If you believe this is non-free, then please present a definitive situation or set of conditions in which you believe the AGPLv3 license violates DFSG.

Please stop this "new wave" FUD. How many people had their own computer
when the GPL was made? How many people back then only used software
on other people systems without owning a copy of it? Where is there
anything new here except the attempt to limit people's right to run
their software for any purpose they see fit?

The ability to use software for any purpose is not restricted by the AGPLv3, any use restriction would fail software freedom #0.  The only additional requirement beyond the GPLv3 is that you allow remote users of your software the ability to obtain a copy of the source code.  If you disagree, please expand on your statement.

In regard to FUD, I am not here to convince any other project that they should use this license.  We are using the AGPLv3, I have only stated some of our reasons for making that choice.

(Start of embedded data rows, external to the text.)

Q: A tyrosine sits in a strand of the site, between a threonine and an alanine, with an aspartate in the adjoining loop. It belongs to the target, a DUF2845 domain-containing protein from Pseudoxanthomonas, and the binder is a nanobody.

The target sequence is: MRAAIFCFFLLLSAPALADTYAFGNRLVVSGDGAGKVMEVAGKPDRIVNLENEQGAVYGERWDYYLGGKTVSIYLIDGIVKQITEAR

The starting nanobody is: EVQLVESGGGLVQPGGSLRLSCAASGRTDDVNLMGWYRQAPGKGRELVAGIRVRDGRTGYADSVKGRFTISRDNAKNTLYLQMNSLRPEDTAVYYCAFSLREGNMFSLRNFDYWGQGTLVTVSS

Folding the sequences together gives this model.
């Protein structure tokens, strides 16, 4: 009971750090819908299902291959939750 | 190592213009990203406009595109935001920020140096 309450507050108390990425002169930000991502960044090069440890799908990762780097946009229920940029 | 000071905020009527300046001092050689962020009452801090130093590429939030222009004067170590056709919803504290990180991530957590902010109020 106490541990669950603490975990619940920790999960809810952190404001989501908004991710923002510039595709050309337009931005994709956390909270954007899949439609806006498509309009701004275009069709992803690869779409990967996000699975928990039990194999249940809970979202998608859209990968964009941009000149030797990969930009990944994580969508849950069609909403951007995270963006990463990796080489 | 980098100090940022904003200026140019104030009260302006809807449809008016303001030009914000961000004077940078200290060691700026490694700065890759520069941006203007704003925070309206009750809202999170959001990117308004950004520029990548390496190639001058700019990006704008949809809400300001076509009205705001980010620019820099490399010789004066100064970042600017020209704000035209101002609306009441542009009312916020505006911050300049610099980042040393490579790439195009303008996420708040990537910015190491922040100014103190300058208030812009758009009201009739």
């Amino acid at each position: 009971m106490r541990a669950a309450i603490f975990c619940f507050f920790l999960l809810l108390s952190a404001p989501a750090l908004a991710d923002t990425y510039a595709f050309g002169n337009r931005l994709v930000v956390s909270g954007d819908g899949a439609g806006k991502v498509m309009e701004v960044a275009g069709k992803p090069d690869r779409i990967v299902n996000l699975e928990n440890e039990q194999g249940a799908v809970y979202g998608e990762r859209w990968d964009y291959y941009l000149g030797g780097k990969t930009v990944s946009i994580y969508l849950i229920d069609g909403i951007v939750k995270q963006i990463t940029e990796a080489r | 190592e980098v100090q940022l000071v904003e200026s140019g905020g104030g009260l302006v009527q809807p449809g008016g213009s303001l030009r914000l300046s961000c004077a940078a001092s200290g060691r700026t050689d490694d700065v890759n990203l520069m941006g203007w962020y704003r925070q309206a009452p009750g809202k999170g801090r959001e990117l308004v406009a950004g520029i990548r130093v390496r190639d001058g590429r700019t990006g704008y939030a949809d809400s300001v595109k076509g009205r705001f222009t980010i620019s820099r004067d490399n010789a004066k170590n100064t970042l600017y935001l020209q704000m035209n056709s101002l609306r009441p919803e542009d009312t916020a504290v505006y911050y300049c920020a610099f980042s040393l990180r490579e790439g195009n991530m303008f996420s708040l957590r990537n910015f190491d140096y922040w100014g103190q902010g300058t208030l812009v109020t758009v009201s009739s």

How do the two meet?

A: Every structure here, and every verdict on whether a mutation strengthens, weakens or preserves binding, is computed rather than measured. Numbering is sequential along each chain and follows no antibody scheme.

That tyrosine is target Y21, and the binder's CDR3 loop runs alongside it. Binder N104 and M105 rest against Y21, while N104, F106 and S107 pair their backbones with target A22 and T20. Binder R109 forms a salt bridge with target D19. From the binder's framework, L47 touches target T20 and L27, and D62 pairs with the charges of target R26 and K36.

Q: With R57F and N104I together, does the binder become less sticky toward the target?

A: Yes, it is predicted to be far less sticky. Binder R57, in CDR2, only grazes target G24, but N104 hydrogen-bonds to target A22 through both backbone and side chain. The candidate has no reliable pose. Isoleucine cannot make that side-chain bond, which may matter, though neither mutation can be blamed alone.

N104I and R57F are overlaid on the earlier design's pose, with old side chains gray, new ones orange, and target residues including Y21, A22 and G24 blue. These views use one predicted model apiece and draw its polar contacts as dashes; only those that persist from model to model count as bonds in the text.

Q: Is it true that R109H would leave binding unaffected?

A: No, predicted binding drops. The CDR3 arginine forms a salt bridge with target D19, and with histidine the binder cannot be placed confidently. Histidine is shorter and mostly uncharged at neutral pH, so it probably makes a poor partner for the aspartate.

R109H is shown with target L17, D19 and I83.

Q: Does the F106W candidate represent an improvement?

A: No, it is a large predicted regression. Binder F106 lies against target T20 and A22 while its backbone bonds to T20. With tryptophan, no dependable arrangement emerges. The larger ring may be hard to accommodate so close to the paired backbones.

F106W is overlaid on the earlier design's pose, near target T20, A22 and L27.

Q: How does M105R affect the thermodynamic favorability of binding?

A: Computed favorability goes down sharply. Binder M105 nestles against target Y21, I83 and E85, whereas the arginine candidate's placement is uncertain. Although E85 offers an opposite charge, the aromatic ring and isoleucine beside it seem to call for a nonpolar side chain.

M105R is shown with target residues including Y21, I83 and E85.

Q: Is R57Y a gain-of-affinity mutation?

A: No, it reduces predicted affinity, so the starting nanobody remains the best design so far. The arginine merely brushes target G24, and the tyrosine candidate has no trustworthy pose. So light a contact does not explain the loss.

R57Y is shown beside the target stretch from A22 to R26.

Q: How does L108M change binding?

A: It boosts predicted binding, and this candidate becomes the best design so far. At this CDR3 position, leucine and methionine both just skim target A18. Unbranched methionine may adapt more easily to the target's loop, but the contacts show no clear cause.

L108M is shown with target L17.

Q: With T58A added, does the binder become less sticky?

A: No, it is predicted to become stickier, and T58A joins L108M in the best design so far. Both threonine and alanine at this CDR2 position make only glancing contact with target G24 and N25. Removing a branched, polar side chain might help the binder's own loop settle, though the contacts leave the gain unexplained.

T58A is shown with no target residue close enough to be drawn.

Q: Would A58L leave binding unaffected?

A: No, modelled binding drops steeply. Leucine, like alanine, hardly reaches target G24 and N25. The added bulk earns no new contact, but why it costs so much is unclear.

Debian represents such a small, shrinking percentage of our target audience that DFSG'ness is not going to influence that decision.  I honestly see no purpose in packaging PySoy for Debian given that we'll be maintaining a separate package for Ubuntu regardless of the outcome of this discussion.

PySoy (and many web apps, etc) represents such a small, unimportant niche to the Debian project that our choice of license is not going to influence the DFSG.  In evidence to this, it's been almost a year since the AGPLv3 was released with many projects upgrading to it, yet apparently to date none have been packaged for Debian.

The only matters at hand is correcting misunderstandings of the license and debating whether the license qualifies as DFSG, something that has not been resolved yet.  If your project is going to judge a FSF license as DFSG-nonfree it should not be based on misunderstanding.  You should almost certainly have a lawyer in this discussion and have someone more knowledgable than myself (IANAL) on the AGPLv3 engaged in this debate.